Feature sharing across teams in MLOps - Time & Space Complexity
When teams share features in MLOps, we want to know how the time to share grows as more teams or features are involved.
We ask: How does the work increase when more teams use or update shared features?
Analyze the time complexity of the following code snippet.
features = load_shared_features()
for team in teams:
for feature in features:
team.use(feature)
if feature.needs_update():
feature.update()
notify_all_teams(feature)
This code loads shared features and lets each team use them. If a feature needs updating, it updates and notifies all teams.
Identify the loops, recursion, array traversals that repeat.
- Primary operation: Nested loops over teams and features.
- How many times: Each feature is used by every team, so loops run teams x features times.
As the number of teams or features grows, the total work grows by multiplying them.
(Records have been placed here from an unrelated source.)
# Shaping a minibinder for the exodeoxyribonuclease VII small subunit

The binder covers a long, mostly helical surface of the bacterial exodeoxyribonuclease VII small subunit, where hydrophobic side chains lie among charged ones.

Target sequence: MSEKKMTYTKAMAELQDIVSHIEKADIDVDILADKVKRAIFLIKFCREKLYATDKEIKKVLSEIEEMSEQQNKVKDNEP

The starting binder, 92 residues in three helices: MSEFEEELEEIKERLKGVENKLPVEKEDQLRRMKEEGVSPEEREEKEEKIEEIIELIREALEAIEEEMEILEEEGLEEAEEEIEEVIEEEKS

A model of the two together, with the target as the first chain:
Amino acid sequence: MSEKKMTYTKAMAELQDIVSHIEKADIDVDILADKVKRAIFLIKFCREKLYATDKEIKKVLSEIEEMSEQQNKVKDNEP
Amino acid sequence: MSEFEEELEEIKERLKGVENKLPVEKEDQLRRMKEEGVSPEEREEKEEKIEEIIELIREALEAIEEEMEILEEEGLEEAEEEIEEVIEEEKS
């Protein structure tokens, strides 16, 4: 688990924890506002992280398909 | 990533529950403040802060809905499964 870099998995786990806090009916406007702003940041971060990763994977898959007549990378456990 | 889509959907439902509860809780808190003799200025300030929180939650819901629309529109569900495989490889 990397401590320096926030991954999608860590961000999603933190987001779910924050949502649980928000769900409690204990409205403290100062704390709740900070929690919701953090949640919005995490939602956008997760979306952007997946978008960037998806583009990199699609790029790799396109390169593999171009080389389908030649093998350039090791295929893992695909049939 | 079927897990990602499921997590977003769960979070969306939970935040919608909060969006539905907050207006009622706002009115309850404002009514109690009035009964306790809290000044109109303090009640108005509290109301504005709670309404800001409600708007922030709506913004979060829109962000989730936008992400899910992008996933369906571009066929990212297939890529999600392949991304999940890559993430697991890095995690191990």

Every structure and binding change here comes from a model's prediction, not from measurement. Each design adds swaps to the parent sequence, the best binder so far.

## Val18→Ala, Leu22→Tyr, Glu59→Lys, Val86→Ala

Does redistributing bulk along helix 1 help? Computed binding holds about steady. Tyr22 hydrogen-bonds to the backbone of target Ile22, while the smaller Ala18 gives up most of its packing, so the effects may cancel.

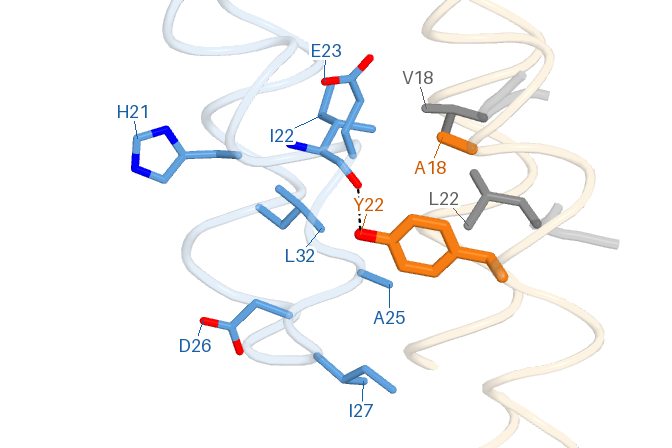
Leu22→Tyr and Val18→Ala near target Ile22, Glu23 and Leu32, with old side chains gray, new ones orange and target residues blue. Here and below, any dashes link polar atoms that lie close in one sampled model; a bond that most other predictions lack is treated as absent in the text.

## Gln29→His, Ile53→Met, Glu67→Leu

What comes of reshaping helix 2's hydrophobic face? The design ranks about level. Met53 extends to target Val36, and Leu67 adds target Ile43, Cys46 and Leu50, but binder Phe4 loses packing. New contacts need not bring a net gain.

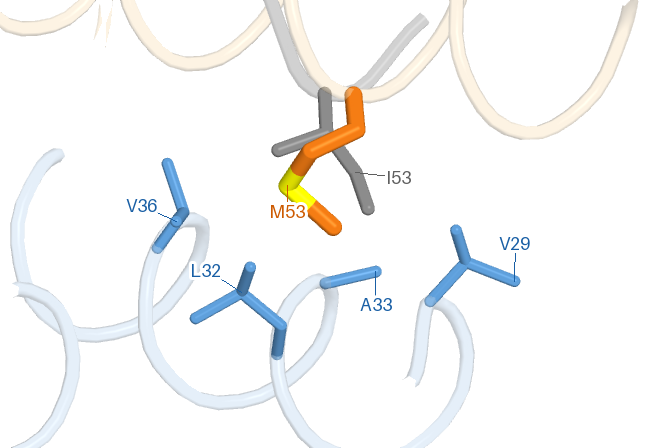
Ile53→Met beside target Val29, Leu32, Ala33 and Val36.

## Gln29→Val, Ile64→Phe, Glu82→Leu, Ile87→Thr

| Input Size (teams x features) | Approx. Operations |
|---|---|
| 10 teams x 10 features | 100 operations |
| 100 teams x 10 features | 1,000 operations |
| 100 teams x 100 features | 10,000 operations |
Pattern observation: Doubling teams or features roughly doubles the total work, so work grows proportionally to both.
Time Complexity: O(t x f)
This means the time grows in proportion to the number of teams times the number of features shared.
[X] Wrong: "The time grows only with the number of teams or only with features, not both."
[OK] Correct: Each team uses every feature, so both numbers multiply the total work, not just one.
Understanding how shared resources affect time helps you design better MLOps workflows and communicate clearly about scaling challenges.
What if features were updated only once for all teams instead of per team? How would the time complexity change?